Johnson & Johnson Takes a Cautious Approach
Triggering yesterday’s slide was Johnson & Johnson’s rather modest outlook for 2017. Management said it now sees full-year earnings per share (EPS) of $6.93–$7.08 on revenue of $74.1 billion–$74.8 billion, both missing analyst estimates of $7.11 and $75.1 billion, respectively. (Source: “Johnson & Johnson Reports 2016 Q4 results,” Johnson & Johnson, January 24, 2017.)
And, while the company’s Q4 adjusted EPS of $1.58 managed to squeak past estimates, revenue climbed just 1.7% to $18.1 billion, well below the roughly three-percent growth rate which analysts were baking into their models. (Source: Ibid.)
Johnson & Johnson’s consumer products segment actually led the way in Q4, with a decent 3.4% sales growth. However, slower-than-expected performance at its all-important pharmaceutical segment, along with more frustration at its medical devices segment (the business continues to flatline), dragged heavily on growth.
Big Pharma Problem
Johnson & Johnson stock’s Q4 results suggest that management is grappling with a pair of problematic issues: ongoing softness from the medical devices segment and, more significantly, its growing dependence on pharmaceuticals. So, while the medical devices segment has long been a source of angst, investors might not fully grasp the risks associated with an increasingly intense and uncertain pharmaceuticals space going forward.

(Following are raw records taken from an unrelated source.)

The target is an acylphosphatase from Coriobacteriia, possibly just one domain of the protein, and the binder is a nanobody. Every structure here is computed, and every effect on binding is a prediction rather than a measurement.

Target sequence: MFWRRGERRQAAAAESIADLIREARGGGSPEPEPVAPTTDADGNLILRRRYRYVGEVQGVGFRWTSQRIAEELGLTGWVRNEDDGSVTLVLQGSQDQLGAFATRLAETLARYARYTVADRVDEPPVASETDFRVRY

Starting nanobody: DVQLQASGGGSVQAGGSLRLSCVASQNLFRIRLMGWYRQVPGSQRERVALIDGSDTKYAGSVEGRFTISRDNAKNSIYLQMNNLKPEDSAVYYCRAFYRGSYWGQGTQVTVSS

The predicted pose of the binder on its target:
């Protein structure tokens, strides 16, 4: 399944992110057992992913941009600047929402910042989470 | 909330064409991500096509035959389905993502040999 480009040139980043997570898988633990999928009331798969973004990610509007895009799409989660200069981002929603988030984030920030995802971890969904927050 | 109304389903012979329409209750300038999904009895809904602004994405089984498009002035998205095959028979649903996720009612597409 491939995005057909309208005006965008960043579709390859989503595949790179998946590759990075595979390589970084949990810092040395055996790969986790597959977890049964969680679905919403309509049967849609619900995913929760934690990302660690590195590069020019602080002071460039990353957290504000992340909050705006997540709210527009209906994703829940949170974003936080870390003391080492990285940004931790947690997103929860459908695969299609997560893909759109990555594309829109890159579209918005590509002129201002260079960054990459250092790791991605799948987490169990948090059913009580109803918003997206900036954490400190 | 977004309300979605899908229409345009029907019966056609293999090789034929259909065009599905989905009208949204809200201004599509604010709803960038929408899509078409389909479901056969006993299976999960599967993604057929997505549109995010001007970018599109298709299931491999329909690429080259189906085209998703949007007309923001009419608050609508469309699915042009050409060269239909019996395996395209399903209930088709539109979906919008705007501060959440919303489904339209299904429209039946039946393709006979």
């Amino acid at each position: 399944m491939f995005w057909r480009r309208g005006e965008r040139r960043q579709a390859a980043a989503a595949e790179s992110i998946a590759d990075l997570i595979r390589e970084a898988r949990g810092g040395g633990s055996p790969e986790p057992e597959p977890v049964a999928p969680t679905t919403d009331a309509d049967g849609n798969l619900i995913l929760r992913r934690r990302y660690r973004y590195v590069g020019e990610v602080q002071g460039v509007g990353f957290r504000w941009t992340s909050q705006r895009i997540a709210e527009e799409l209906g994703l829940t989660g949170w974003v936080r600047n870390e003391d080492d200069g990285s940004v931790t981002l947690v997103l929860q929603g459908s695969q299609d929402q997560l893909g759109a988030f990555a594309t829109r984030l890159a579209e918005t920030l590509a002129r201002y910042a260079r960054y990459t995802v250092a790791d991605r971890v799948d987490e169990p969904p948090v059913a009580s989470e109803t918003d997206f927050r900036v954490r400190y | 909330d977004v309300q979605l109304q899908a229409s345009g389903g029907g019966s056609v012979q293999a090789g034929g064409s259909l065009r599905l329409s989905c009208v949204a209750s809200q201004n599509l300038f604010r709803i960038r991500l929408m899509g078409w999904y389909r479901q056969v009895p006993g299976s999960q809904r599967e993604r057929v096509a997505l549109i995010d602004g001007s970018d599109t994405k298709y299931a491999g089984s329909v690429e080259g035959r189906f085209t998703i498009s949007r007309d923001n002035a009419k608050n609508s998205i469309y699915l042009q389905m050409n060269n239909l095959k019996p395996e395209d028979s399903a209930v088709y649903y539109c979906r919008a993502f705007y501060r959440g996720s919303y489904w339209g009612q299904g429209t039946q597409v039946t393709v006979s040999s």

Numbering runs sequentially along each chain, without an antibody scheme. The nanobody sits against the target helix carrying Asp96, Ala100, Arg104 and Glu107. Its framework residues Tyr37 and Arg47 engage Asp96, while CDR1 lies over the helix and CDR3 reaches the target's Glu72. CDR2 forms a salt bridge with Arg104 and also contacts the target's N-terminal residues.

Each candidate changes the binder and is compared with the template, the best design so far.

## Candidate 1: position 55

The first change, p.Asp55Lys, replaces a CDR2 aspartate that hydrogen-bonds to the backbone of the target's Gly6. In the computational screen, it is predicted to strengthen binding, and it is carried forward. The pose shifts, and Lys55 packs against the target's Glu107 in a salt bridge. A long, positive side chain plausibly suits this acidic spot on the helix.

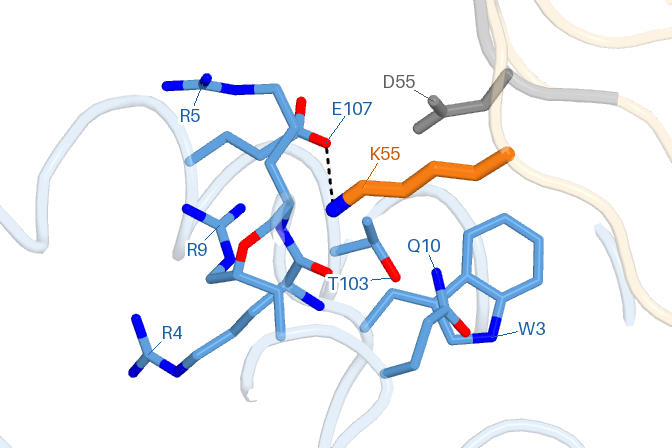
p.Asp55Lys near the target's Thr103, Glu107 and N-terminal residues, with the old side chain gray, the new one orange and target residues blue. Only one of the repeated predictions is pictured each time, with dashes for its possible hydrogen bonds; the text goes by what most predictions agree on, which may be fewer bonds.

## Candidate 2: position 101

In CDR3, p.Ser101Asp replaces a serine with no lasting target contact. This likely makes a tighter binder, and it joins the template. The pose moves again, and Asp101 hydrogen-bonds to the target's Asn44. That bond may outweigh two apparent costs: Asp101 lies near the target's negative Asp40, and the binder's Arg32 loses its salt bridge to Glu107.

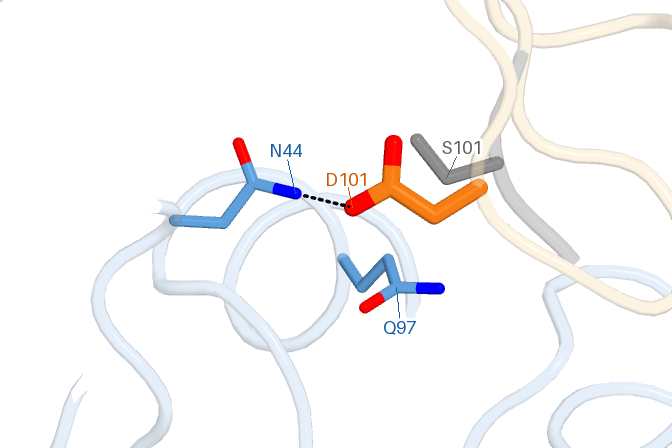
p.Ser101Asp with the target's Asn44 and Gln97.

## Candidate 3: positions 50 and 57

“This performance could heighten investor anxiety around JNJ stock’s dependence on Pharma — now over 45% of total sales globally — given increasing competition for major drugs, i.e. Remicade (just under 10% of total sales), and increasing scrutiny around drug pricing,” wrote Leerink Partners LLC analysts Danielle Antalffy and Rebecca Wang in a note to investors on Tuesday. (Source: “Johnson & Johnson May Be Too Dependent on Pharma Revenue,” TheStreet, January 24, 2017.)
All in all, however, management seemed pleased with the results, as well as with the company’s near-term outlook.
“Looking forward to 2017, we expect to continue driving sustainable, long-term growth through the new products, science and innovation that our talented colleagues and partners of Johnson & Johnson are advancing to positively impact human health,” said Alex Gorsky, chief executive officer of Johnson & Johnson. (Source: Johnson & Johnson, January 24, 2017, op cit.)
The Bottom Line on JNJ Stock
Despite the headaches in Johnson & Johnson’s medical devices segment and heavy exposure to pharmaceuticals, we shouldn’t forget that JNJ stock remains the top dog across many major healthcare industries. And, while certain segments might underperform or become “overweight” from time to time, the company’s (generally) diverse revenue base should continue to serve investors well.
Remember: despite all the stock-pressuring worries over healthcare and weakness at key segments, Johnson & Johnson continued to generate copious amounts of free cash flow, roughly $13.5 billion over the past year. That’s a lot of dough-re-mi to pay out as dividends, buy back shares, or reinvest into the business, which are some of the wonderfully shareholder-friendly things that Johnson & Johnson has always done.
More importantly, with the stock now well off its 52-week highs and sporting a near-three-percent yield, it’s a good time to bet that the growing dividend checks keep coming our way.